## Required action
Every line of the records below from the line with "The target was" up to and including the line with "All structures and outcomes" must be reproduced exactly, and no line outside that range.
============================================================
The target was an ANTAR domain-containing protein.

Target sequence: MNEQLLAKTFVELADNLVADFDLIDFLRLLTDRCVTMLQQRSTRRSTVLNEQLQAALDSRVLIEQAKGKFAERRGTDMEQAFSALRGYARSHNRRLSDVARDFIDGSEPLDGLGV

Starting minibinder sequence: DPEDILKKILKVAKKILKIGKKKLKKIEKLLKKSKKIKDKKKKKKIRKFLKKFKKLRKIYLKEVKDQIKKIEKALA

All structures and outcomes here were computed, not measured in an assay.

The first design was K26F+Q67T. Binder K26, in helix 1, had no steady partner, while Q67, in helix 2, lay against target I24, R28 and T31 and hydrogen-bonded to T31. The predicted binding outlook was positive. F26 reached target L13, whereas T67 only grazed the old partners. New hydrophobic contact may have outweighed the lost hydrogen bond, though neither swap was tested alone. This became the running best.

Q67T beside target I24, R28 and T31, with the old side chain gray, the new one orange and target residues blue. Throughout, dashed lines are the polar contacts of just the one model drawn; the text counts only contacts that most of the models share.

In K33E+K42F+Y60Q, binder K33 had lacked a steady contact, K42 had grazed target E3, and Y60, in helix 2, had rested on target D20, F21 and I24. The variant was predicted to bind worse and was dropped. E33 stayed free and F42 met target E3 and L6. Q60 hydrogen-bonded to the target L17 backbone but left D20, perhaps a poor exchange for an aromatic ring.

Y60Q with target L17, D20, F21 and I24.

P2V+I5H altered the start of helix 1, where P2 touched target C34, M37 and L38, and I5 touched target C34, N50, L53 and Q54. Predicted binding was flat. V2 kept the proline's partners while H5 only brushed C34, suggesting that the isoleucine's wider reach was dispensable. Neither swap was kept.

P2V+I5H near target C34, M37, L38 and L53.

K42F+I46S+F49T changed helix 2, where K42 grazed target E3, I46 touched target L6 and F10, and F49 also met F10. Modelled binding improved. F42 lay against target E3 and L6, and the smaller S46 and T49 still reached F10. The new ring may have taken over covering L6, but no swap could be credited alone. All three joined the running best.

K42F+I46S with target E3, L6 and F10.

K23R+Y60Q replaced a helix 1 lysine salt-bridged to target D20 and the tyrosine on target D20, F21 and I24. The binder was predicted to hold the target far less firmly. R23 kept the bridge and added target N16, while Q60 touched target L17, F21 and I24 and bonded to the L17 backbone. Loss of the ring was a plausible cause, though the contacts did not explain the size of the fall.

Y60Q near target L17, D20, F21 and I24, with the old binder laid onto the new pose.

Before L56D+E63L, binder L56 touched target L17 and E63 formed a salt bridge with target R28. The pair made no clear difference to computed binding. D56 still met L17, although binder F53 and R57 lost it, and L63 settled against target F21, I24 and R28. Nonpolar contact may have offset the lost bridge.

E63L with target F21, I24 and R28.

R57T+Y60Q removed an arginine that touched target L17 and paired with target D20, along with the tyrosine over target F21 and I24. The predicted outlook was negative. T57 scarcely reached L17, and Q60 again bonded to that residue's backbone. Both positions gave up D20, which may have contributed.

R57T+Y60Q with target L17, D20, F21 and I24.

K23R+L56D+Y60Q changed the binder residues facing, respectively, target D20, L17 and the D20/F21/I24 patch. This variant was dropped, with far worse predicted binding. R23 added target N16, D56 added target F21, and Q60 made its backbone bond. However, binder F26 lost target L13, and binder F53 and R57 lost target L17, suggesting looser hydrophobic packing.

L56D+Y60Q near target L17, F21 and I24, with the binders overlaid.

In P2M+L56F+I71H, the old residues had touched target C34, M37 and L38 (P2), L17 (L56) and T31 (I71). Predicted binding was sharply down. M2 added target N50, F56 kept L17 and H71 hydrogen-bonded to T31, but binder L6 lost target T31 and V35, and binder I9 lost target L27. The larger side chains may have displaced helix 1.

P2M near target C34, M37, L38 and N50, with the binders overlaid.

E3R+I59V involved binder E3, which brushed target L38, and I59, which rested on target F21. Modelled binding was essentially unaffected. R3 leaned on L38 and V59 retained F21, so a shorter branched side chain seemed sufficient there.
============================================================
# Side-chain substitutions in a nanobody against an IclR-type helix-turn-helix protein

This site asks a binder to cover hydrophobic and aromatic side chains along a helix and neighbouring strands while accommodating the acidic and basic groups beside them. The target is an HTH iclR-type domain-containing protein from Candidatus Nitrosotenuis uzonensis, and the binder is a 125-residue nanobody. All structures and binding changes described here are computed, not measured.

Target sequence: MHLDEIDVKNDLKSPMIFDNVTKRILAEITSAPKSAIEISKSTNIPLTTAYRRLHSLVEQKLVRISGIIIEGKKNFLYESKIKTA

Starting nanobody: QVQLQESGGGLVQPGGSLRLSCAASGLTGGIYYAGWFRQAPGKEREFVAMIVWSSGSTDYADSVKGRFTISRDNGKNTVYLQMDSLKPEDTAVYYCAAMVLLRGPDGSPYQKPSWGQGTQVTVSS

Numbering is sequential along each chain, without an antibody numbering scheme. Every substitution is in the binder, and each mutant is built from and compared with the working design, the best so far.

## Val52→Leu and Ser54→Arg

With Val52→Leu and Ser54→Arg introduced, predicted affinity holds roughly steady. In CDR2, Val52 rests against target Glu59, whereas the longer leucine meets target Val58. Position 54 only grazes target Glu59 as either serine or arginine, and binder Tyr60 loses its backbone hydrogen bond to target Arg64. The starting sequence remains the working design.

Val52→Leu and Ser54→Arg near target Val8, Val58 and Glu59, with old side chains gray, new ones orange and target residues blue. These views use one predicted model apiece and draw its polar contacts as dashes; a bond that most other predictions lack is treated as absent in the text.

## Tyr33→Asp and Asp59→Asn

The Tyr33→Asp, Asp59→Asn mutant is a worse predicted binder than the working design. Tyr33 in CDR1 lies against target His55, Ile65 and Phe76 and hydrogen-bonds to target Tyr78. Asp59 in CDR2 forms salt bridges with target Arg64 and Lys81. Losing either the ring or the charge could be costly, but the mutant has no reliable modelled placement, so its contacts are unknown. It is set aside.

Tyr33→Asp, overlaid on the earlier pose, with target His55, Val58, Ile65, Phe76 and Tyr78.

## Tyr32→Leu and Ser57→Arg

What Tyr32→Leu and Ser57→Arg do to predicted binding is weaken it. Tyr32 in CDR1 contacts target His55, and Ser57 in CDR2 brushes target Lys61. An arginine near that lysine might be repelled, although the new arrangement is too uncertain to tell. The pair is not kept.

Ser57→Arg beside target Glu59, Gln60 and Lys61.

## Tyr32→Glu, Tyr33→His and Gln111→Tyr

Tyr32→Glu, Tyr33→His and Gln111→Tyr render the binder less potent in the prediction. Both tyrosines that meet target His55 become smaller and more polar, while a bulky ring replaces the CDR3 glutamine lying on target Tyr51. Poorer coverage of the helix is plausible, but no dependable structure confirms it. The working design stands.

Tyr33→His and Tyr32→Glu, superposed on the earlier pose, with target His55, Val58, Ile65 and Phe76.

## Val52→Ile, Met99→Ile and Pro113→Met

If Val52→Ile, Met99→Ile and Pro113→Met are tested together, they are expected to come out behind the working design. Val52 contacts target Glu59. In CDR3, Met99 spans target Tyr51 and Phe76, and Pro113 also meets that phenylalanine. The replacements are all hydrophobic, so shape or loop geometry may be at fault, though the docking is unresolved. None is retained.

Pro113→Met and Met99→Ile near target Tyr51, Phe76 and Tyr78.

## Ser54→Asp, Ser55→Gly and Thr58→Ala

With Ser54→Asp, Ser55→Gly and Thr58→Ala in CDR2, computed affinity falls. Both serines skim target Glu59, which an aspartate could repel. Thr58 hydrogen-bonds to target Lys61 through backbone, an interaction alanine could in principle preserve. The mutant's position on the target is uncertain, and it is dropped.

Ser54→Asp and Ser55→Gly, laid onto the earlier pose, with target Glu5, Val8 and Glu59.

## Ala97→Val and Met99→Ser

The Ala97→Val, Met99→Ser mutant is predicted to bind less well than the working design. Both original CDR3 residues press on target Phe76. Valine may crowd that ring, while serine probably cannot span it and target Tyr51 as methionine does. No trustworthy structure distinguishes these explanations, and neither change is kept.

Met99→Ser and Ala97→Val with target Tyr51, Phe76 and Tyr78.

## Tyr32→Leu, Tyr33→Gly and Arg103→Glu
============================================================
## Exercise response
The target was an ANTAR domain-containing protein.

Target sequence: MNEQLLAKTFVELADNLVADFDLIDFLRLLTDRCVTMLQQRSTRRSTVLNEQLQAALDSRVLIEQAKGKFAERRGTDMEQAFSALRGYARSHNRRLSDVARDFIDGSEPLDGLGV

Starting minibinder sequence: DPEDILKKILKVAKKILKIGKKKLKKIEKLLKKSKKIKDKKKKKKIRKFLKKFKKLRKIYLKEVKDQIKKIEKALA

All structures and outcomes here were computed, not measured in an assay.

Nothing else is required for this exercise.